Route 92 report just a mouse click away

Public can get electronic copy  of 1,200-page document

BY CHARLES W. KIM
Staff Writer
North-South Brunswick Sentinel, May 6, 2004

SOUTH BRUNSWICK — The U.S Army Corps of Engineers’ report on Route 92 is available online.

An electronic version of the corps’ Draft Environmental Impact Study (DEIS) regarding the Turnpike Authority’s controversial $400 million road project is available to the public on the Township’s Web site.

Residents can download a copy of the 1,200-page report at http://www.twp.south-brunswick.nj.us.

The report is available in a PDF format, which can be read by the Adobe Acrobat Reader program, which can also be downloaded at the site.

The report is also available in paper form at the South Brunswick Library.

A public hearing on the report is scheduled for May 20 at the Princeton Radisson Hotel at Route 1 and Ridge Road in South Brunswick.

The corps took on the study after the U.S. Environmental Protection Agency objected to the N.J. Turnpike Authority’s project in 1998.

The project would build a 6.7-mile toll road, connecting interchange 8A of the turnpike to Route 1 in South Brunswick.

The draft report looks at several alternatives to the road, as well as the "preferred alignment" through South Brunswick.

The report states that 12.03 acres of land would be permanently filled for the project, and another 2.9 acres would be filled during construction of the road.

In addition to studying the road’s construction, the report also looked at intersections in the region that Route 92 is believed will benefit.

The EPA objected in 1998 to the state Department of Environmental Protection’s issuing a permit to fill 12 acres of wetlands to build the road.

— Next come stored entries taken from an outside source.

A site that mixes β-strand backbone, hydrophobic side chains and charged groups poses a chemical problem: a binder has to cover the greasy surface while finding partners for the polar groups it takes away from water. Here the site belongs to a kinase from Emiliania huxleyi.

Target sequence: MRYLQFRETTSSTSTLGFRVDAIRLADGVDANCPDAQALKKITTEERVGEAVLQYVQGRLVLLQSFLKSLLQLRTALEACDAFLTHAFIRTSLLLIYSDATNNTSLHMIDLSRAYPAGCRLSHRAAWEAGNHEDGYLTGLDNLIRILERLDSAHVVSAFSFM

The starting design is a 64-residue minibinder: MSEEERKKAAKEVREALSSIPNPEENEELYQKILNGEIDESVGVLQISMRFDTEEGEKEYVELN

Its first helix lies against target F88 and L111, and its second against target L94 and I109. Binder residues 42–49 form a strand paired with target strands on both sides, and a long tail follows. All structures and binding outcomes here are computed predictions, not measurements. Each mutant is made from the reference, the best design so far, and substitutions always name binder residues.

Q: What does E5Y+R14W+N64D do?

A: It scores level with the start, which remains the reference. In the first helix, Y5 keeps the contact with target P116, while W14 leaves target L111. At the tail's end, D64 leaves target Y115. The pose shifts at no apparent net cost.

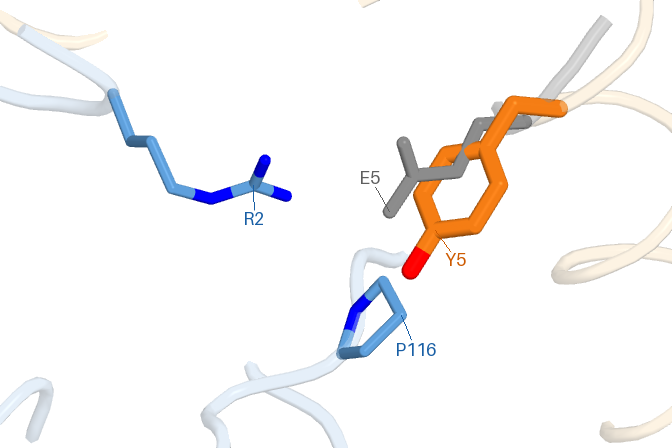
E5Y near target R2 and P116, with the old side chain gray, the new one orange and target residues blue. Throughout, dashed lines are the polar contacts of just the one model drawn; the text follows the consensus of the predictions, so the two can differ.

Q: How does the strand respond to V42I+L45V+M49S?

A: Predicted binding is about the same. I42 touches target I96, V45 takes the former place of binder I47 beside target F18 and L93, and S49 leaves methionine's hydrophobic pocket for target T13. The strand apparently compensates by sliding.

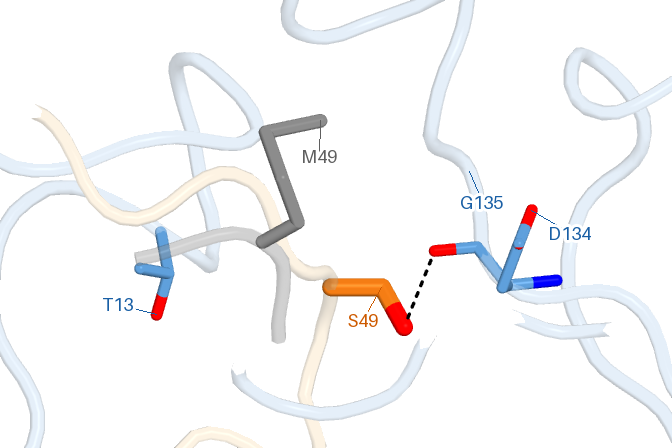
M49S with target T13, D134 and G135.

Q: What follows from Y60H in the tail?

Under section 404 of the Federal Clean Water Act, New Jersey is one of two states allowed to issue these permits. The EPA, however, can object to a project based on the number of acres to be filled. It exercised that objection in September 1998, sending the application to the Army Corps for a decision.

The corps held a public hearing in 1999 to determine what should be included in the report. The day of the hearing, the DEP issued a permit to the turnpike. That permit, good for five years, expired at the end of last month.

The authority said that it will apply for another permit.